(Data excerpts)
◆ ◆ ◆ ◆
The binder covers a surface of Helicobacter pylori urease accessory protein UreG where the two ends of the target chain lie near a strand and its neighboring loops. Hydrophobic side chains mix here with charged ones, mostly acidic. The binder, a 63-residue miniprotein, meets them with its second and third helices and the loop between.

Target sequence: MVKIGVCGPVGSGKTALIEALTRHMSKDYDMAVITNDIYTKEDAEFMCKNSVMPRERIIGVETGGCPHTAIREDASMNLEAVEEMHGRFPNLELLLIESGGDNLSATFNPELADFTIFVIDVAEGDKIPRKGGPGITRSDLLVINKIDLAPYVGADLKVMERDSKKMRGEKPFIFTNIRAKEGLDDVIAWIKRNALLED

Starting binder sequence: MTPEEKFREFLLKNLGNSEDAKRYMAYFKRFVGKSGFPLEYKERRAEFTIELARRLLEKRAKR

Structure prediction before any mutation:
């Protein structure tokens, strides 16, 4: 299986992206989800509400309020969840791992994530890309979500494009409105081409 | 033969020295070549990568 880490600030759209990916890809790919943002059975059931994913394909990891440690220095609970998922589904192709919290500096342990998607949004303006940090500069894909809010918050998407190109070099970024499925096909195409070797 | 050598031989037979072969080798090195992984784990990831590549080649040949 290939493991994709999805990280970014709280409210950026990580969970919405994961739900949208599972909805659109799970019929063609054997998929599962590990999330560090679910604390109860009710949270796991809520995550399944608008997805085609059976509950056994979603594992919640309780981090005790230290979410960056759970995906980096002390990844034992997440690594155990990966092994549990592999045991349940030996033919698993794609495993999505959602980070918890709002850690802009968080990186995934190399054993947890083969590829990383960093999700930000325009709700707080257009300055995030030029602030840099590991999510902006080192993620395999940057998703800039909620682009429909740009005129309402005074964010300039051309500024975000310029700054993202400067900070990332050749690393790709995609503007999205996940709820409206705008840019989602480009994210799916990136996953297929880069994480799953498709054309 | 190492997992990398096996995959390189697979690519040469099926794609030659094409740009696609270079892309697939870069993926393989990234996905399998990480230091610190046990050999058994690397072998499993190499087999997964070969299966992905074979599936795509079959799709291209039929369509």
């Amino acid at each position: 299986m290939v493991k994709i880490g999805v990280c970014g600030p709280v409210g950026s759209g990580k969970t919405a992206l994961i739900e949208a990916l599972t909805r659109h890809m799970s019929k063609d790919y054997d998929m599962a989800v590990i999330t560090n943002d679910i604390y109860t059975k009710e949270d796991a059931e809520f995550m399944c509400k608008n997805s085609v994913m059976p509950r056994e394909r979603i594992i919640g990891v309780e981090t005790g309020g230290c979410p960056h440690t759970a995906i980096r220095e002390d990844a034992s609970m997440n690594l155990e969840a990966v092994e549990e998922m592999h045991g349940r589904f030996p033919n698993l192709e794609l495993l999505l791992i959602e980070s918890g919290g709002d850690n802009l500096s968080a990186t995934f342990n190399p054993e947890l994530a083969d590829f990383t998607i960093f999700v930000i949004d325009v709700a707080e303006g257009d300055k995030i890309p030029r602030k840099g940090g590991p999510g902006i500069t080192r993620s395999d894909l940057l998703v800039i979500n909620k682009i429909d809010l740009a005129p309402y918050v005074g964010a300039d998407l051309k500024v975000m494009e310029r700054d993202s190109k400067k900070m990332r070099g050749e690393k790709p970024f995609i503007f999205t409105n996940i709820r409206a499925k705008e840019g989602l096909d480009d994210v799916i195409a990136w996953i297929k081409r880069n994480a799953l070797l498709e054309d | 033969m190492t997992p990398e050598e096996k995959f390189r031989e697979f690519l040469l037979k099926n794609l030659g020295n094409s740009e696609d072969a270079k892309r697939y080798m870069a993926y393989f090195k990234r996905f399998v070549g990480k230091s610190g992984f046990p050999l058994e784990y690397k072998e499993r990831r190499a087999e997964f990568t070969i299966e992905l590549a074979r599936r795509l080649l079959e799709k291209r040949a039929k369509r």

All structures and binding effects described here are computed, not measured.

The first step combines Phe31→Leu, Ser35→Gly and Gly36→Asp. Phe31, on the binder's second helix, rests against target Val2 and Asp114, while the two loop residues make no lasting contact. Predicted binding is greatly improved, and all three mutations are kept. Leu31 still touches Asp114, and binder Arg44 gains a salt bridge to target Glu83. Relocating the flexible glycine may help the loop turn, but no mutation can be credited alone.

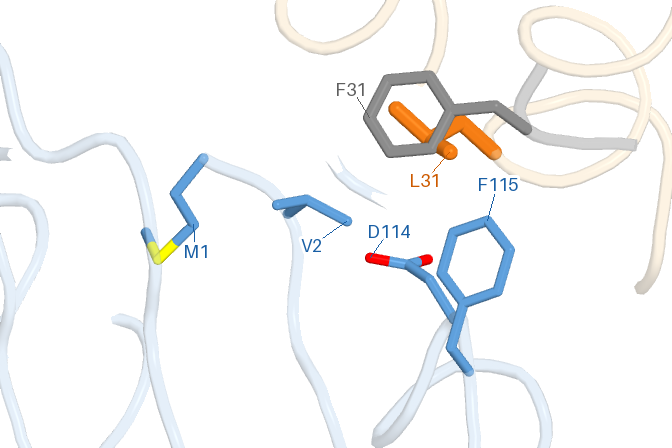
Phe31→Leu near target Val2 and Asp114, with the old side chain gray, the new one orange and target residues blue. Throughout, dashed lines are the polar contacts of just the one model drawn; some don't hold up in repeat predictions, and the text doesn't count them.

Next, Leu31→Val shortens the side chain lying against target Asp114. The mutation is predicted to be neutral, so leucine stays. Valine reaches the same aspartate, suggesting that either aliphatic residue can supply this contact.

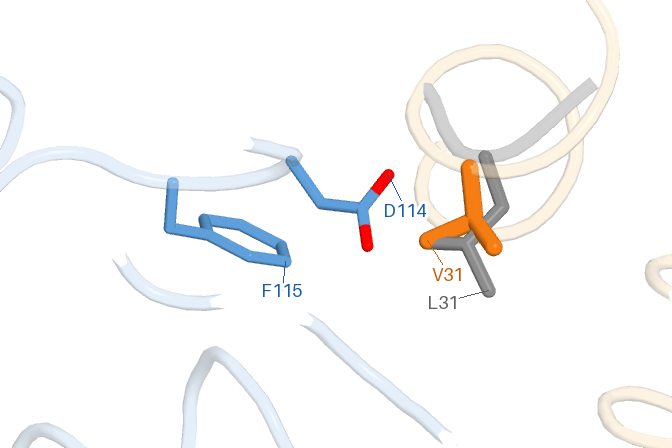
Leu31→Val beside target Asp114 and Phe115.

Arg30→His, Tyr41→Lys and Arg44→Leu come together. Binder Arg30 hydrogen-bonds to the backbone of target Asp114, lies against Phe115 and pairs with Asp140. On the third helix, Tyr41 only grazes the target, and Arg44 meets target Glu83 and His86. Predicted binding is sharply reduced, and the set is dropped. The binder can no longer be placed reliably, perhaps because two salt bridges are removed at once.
◆ ◆ ◆ ◆
▶ THE TASK
A word-for-word copy of all the data, without pictures, is the expected output.

▶ EXPECTED ANSWER
The binder covers a surface of Helicobacter pylori urease accessory protein UreG where the two ends of the target chain lie near a strand and its neighboring loops. Hydrophobic side chains mix here with charged ones, mostly acidic. The binder, a 63-residue miniprotein, meets them with its second and third helices and the loop between.

Target sequence: MVKIGVCGPVGSGKTALIEALTRHMSKDYDMAVITNDIYTKEDAEFMCKNSVMPRERIIGVETGGCPHTAIREDASMNLEAVEEMHGRFPNLELLLIESGGDNLSATFNPELADFTIFVIDVAEGDKIPRKGGPGITRSDLLVINKIDLAPYVGADLKVMERDSKKMRGEKPFIFTNIRAKEGLDDVIAWIKRNALLED

Starting binder sequence: MTPEEKFREFLLKNLGNSEDAKRYMAYFKRFVGKSGFPLEYKERRAEFTIELARRLLEKRAKR

Structure prediction before any mutation:
């Protein structure tokens, strides 16, 4: 299986992206989800509400309020969840791992994530890309979500494009409105081409 | 033969020295070549990568 880490600030759209990916890809790919943002059975059931994913394909990891440690220095609970998922589904192709919290500096342990998607949004303006940090500069894909809010918050998407190109070099970024499925096909195409070797 | 050598031989037979072969080798090195992984784990990831590549080649040949 290939493991994709999805990280970014709280409210950026990580969970919405994961739900949208599972909805659109799970019929063609054997998929599962590990999330560090679910604390109860009710949270796991809520995550399944608008997805085609059976509950056994979603594992919640309780981090005790230290979410960056759970995906980096002390990844034992997440690594155990990966092994549990592999045991349940030996033919698993794609495993999505959602980070918890709002850690802009968080990186995934190399054993947890083969590829990383960093999700930000325009709700707080257009300055995030030029602030840099590991999510902006080192993620395999940057998703800039909620682009429909740009005129309402005074964010300039051309500024975000310029700054993202400067900070990332050749690393790709995609503007999205996940709820409206705008840019989602480009994210799916990136996953297929880069994480799953498709054309 | 190492997992990398096996995959390189697979690519040469099926794609030659094409740009696609270079892309697939870069993926393989990234996905399998990480230091610190046990050999058994690397072998499993190499087999997964070969299966992905074979599936795509079959799709291209039929369509």
């Amino acid at each position: 299986m290939v493991k994709i880490g999805v990280c970014g600030p709280v409210g950026s759209g990580k969970t919405a992206l994961i739900e949208a990916l599972t909805r659109h890809m799970s019929k063609d790919y054997d998929m599962a989800v590990i999330t560090n943002d679910i604390y109860t059975k009710e949270d796991a059931e809520f995550m399944c509400k608008n997805s085609v994913m059976p509950r056994e394909r979603i594992i919640g990891v309780e981090t005790g309020g230290c979410p960056h440690t759970a995906i980096r220095e002390d990844a034992s609970m997440n690594l155990e969840a990966v092994e549990e998922m592999h045991g349940r589904f030996p033919n698993l192709e794609l495993l999505l791992i959602e980070s918890g919290g709002d850690n802009l500096s968080a990186t995934f342990n190399p054993e947890l994530a083969d590829f990383t998607i960093f999700v930000i949004d325009v709700a707080e303006g257009d300055k995030i890309p030029r602030k840099g940090g590991p999510g902006i500069t080192r993620s395999d894909l940057l998703v800039i979500n909620k682009i429909d809010l740009a005129p309402y918050v005074g964010a300039d998407l051309k500024v975000m494009e310029r700054d993202s190109k400067k900070m990332r070099g050749e690393k790709p970024f995609i503007f999205t409105n996940i709820r409206a499925k705008e840019g989602l096909d480009d994210v799916i195409a990136w996953i297929k081409r880069n994480a799953l070797l498709e054309d | 033969m190492t997992p990398e050598e096996k995959f390189r031989e697979f690519l040469l037979k099926n794609l030659g020295n094409s740009e696609d072969a270079k892309r697939y080798m870069a993926y393989f090195k990234r996905f399998v070549g990480k230091s610190g992984f046990p050999l058994e784990y690397k072998e499993r990831r190499a087999e997964f990568t070969i299966e992905l590549a074979r599936r795509l080649l079959e799709k291209r040949a039929k369509r």

All structures and binding effects described here are computed, not measured.

The first step combines Phe31→Leu, Ser35→Gly and Gly36→Asp. Phe31, on the binder's second helix, rests against target Val2 and Asp114, while the two loop residues make no lasting contact. Predicted binding is greatly improved, and all three mutations are kept. Leu31 still touches Asp114, and binder Arg44 gains a salt bridge to target Glu83. Relocating the flexible glycine may help the loop turn, but no mutation can be credited alone.

Phe31→Leu near target Val2 and Asp114, with the old side chain gray, the new one orange and target residues blue. Throughout, dashed lines are the polar contacts of just the one model drawn; some don't hold up in repeat predictions, and the text doesn't count them.

Next, Leu31→Val shortens the side chain lying against target Asp114. The mutation is predicted to be neutral, so leucine stays. Valine reaches the same aspartate, suggesting that either aliphatic residue can supply this contact.

Leu31→Val beside target Asp114 and Phe115.

Arg30→His, Tyr41→Lys and Arg44→Leu come together. Binder Arg30 hydrogen-bonds to the backbone of target Asp114, lies against Phe115 and pairs with Asp140. On the third helix, Tyr41 only grazes the target, and Arg44 meets target Glu83 and His86. Predicted binding is sharply reduced, and the set is dropped. The binder can no longer be placed reliably, perhaps because two salt bridges are removed at once.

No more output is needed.